Your instructions » Omitting all images, set down every line below exactly as it appears.

BEGIN

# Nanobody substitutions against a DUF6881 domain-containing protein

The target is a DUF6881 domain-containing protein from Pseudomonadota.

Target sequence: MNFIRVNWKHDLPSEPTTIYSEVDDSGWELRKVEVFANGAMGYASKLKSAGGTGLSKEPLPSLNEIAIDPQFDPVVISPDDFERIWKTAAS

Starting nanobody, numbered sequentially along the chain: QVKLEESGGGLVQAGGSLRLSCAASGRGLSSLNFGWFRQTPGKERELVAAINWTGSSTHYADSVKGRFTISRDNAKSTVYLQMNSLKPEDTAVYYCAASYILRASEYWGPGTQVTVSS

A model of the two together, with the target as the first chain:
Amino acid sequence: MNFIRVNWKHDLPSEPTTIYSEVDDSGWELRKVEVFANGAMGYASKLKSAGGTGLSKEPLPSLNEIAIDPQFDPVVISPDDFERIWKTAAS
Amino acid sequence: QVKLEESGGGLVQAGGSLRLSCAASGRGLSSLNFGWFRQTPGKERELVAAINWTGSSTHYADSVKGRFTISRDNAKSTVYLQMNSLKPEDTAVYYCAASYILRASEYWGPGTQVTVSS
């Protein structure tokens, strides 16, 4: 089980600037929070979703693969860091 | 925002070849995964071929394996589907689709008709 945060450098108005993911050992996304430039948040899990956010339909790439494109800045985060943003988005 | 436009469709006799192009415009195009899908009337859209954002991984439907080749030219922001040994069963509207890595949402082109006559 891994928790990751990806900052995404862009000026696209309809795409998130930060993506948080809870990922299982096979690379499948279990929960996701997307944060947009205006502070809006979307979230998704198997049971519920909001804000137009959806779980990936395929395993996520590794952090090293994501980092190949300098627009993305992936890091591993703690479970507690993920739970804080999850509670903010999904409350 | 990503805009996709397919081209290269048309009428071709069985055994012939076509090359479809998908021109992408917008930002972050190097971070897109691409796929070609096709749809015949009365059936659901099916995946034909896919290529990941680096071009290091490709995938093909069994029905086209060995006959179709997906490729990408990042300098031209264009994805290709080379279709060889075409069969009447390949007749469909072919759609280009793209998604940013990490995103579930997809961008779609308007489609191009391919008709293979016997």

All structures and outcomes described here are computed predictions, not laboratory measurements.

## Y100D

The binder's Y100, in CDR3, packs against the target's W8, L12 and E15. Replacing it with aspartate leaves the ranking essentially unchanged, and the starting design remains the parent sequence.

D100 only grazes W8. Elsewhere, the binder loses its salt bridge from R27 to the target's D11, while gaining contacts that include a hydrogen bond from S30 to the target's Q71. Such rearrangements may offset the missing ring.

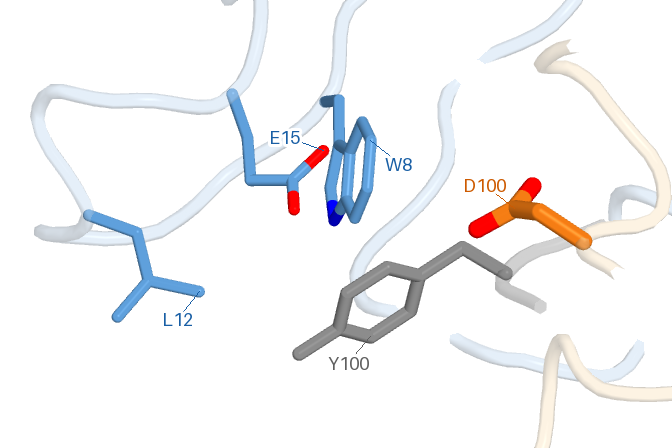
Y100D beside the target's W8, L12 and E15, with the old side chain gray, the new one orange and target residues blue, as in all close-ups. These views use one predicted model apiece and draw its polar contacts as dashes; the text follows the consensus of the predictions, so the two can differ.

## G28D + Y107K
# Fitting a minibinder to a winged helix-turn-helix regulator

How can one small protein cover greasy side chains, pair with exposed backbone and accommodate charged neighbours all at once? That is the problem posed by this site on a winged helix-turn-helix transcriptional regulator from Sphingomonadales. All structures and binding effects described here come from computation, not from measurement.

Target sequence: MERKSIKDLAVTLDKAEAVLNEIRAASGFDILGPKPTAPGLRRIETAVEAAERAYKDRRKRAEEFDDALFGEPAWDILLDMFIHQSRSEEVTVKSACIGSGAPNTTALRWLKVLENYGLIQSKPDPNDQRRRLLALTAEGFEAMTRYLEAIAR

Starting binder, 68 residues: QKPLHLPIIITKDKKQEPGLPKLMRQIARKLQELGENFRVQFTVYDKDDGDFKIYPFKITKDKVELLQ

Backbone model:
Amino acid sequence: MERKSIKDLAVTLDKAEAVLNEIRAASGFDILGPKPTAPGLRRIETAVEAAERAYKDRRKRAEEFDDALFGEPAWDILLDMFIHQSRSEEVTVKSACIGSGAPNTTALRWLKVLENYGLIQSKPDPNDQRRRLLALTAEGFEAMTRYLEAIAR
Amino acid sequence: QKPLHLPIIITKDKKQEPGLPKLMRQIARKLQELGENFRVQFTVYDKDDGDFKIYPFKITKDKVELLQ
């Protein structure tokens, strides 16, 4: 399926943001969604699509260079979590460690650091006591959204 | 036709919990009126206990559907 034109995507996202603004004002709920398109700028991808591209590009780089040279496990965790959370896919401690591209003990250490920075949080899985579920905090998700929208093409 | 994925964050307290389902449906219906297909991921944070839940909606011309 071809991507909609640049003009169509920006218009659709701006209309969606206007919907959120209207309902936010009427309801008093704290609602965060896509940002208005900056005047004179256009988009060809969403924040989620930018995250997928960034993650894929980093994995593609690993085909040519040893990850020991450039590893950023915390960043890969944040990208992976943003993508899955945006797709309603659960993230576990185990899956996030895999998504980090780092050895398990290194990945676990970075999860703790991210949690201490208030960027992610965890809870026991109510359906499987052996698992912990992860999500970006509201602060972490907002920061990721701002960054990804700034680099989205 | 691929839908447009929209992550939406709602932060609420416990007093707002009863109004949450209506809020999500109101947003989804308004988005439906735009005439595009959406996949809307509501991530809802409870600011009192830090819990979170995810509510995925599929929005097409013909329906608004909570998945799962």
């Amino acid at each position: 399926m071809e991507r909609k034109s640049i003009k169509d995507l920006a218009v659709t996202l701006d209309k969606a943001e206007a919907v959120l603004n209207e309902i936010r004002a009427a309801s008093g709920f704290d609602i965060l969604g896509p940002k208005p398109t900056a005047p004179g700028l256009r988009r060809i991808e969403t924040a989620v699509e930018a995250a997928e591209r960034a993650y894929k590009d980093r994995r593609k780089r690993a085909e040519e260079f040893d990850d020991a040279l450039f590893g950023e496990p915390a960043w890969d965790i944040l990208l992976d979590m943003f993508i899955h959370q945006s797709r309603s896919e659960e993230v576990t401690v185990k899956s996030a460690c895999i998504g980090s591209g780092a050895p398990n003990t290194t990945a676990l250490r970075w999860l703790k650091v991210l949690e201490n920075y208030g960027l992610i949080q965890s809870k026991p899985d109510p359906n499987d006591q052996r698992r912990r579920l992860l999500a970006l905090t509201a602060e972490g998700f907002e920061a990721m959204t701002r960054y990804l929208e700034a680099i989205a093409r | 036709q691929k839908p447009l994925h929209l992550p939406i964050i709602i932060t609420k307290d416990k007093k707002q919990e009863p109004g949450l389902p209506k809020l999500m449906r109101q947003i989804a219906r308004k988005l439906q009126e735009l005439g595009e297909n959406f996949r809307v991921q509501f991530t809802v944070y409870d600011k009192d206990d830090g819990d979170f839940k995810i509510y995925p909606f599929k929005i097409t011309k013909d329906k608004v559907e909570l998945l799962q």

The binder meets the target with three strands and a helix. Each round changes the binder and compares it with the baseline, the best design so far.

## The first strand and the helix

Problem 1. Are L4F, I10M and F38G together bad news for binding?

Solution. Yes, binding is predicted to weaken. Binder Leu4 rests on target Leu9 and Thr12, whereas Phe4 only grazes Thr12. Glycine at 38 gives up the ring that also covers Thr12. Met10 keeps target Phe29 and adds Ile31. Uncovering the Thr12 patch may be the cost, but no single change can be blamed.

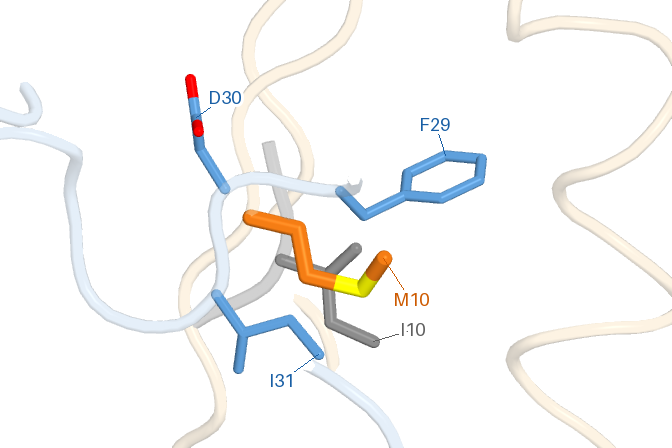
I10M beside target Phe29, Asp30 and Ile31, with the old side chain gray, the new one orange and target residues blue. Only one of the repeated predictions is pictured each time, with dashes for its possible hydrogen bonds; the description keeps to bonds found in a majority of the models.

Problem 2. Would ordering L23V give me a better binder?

END

Response »
# Nanobody substitutions against a DUF6881 domain-containing protein

The target is a DUF6881 domain-containing protein from Pseudomonadota.

Target sequence: MNFIRVNWKHDLPSEPTTIYSEVDDSGWELRKVEVFANGAMGYASKLKSAGGTGLSKEPLPSLNEIAIDPQFDPVVISPDDFERIWKTAAS

Starting nanobody, numbered sequentially along the chain: QVKLEESGGGLVQAGGSLRLSCAASGRGLSSLNFGWFRQTPGKERELVAAINWTGSSTHYADSVKGRFTISRDNAKSTVYLQMNSLKPEDTAVYYCAASYILRASEYWGPGTQVTVSS

A model of the two together, with the target as the first chain:
Amino acid sequence: MNFIRVNWKHDLPSEPTTIYSEVDDSGWELRKVEVFANGAMGYASKLKSAGGTGLSKEPLPSLNEIAIDPQFDPVVISPDDFERIWKTAAS
Amino acid sequence: QVKLEESGGGLVQAGGSLRLSCAASGRGLSSLNFGWFRQTPGKERELVAAINWTGSSTHYADSVKGRFTISRDNAKSTVYLQMNSLKPEDTAVYYCAASYILRASEYWGPGTQVTVSS
């Protein structure tokens, strides 16, 4: 089980600037929070979703693969860091 | 925002070849995964071929394996589907689709008709 945060450098108005993911050992996304430039948040899990956010339909790439494109800045985060943003988005 | 436009469709006799192009415009195009899908009337859209954002991984439907080749030219922001040994069963509207890595949402082109006559 891994928790990751990806900052995404862009000026696209309809795409998130930060993506948080809870990922299982096979690379499948279990929960996701997307944060947009205006502070809006979307979230998704198997049971519920909001804000137009959806779980990936395929395993996520590794952090090293994501980092190949300098627009993305992936890091591993703690479970507690993920739970804080999850509670903010999904409350 | 990503805009996709397919081209290269048309009428071709069985055994012939076509090359479809998908021109992408917008930002972050190097971070897109691409796929070609096709749809015949009365059936659901099916995946034909896919290529990941680096071009290091490709995938093909069994029905086209060995006959179709997906490729990408990042300098031209264009994805290709080379279709060889075409069969009447390949007749469909072919759609280009793209998604940013990490995103579930997809961008779609308007489609191009391919008709293979016997």

All structures and outcomes described here are computed predictions, not laboratory measurements.

## Y100D

The binder's Y100, in CDR3, packs against the target's W8, L12 and E15. Replacing it with aspartate leaves the ranking essentially unchanged, and the starting design remains the parent sequence.

D100 only grazes W8. Elsewhere, the binder loses its salt bridge from R27 to the target's D11, while gaining contacts that include a hydrogen bond from S30 to the target's Q71. Such rearrangements may offset the missing ring.

Y100D beside the target's W8, L12 and E15, with the old side chain gray, the new one orange and target residues blue, as in all close-ups. These views use one predicted model apiece and draw its polar contacts as dashes; the text follows the consensus of the predictions, so the two can differ.

## G28D + Y107K
# Fitting a minibinder to a winged helix-turn-helix regulator

How can one small protein cover greasy side chains, pair with exposed backbone and accommodate charged neighbours all at once? That is the problem posed by this site on a winged helix-turn-helix transcriptional regulator from Sphingomonadales. All structures and binding effects described here come from computation, not from measurement.

Target sequence: MERKSIKDLAVTLDKAEAVLNEIRAASGFDILGPKPTAPGLRRIETAVEAAERAYKDRRKRAEEFDDALFGEPAWDILLDMFIHQSRSEEVTVKSACIGSGAPNTTALRWLKVLENYGLIQSKPDPNDQRRRLLALTAEGFEAMTRYLEAIAR

Starting binder, 68 residues: QKPLHLPIIITKDKKQEPGLPKLMRQIARKLQELGENFRVQFTVYDKDDGDFKIYPFKITKDKVELLQ

Backbone model:
Amino acid sequence: MERKSIKDLAVTLDKAEAVLNEIRAASGFDILGPKPTAPGLRRIETAVEAAERAYKDRRKRAEEFDDALFGEPAWDILLDMFIHQSRSEEVTVKSACIGSGAPNTTALRWLKVLENYGLIQSKPDPNDQRRRLLALTAEGFEAMTRYLEAIAR
Amino acid sequence: QKPLHLPIIITKDKKQEPGLPKLMRQIARKLQELGENFRVQFTVYDKDDGDFKIYPFKITKDKVELLQ
């Protein structure tokens, strides 16, 4: 399926943001969604699509260079979590460690650091006591959204 | 036709919990009126206990559907 034109995507996202603004004002709920398109700028991808591209590009780089040279496990965790959370896919401690591209003990250490920075949080899985579920905090998700929208093409 | 994925964050307290389902449906219906297909991921944070839940909606011309 071809991507909609640049003009169509920006218009659709701006209309969606206007919907959120209207309902936010009427309801008093704290609602965060896509940002208005900056005047004179256009988009060809969403924040989620930018995250997928960034993650894929980093994995593609690993085909040519040893990850020991450039590893950023915390960043890969944040990208992976943003993508899955945006797709309603659960993230576990185990899956996030895999998504980090780092050895398990290194990945676990970075999860703790991210949690201490208030960027992610965890809870026991109510359906499987052996698992912990992860999500970006509201602060972490907002920061990721701002960054990804700034680099989205 | 691929839908447009929209992550939406709602932060609420416990007093707002009863109004949450209506809020999500109101947003989804308004988005439906735009005439595009959406996949809307509501991530809802409870600011009192830090819990979170995810509510995925599929929005097409013909329906608004909570998945799962």
């Amino acid at each position: 399926m071809e991507r909609k034109s640049i003009k169509d995507l920006a218009v659709t996202l701006d209309k969606a943001e206007a919907v959120l603004n209207e309902i936010r004002a009427a309801s008093g709920f704290d609602i965060l969604g896509p940002k208005p398109t900056a005047p004179g700028l256009r988009r060809i991808e969403t924040a989620v699509e930018a995250a997928e591209r960034a993650y894929k590009d980093r994995r593609k780089r690993a085909e040519e260079f040893d990850d020991a040279l450039f590893g950023e496990p915390a960043w890969d965790i944040l990208l992976d979590m943003f993508i899955h959370q945006s797709r309603s896919e659960e993230v576990t401690v185990k899956s996030a460690c895999i998504g980090s591209g780092a050895p398990n003990t290194t990945a676990l250490r970075w999860l703790k650091v991210l949690e201490n920075y208030g960027l992610i949080q965890s809870k026991p899985d109510p359906n499987d006591q052996r698992r912990r579920l992860l999500a970006l905090t509201a602060e972490g998700f907002e920061a990721m959204t701002r960054y990804l929208e700034a680099i989205a093409r | 036709q691929k839908p447009l994925h929209l992550p939406i964050i709602i932060t609420k307290d416990k007093k707002q919990e009863p109004g949450l389902p209506k809020l999500m449906r109101q947003i989804a219906r308004k988005l439906q009126e735009l005439g595009e297909n959406f996949r809307v991921q509501f991530t809802v944070y409870d600011k009192d206990d830090g819990d979170f839940k995810i509510y995925p909606f599929k929005i097409t011309k013909d329906k608004v559907e909570l998945l799962q």

The binder meets the target with three strands and a helix. Each round changes the binder and compares it with the baseline, the best design so far.

## The first strand and the helix

Problem 1. Are L4F, I10M and F38G together bad news for binding?

Solution. Yes, binding is predicted to weaken. Binder Leu4 rests on target Leu9 and Thr12, whereas Phe4 only grazes Thr12. Glycine at 38 gives up the ring that also covers Thr12. Met10 keeps target Phe29 and adds Ile31. Uncovering the Thr12 patch may be the cost, but no single change can be blamed.

I10M beside target Phe29, Asp30 and Ile31, with the old side chain gray, the new one orange and target residues blue. Only one of the repeated predictions is pictured each time, with dashes for its possible hydrogen bonds; the description keeps to bonds found in a majority of the models.

Problem 2. Would ordering L23V give me a better binder?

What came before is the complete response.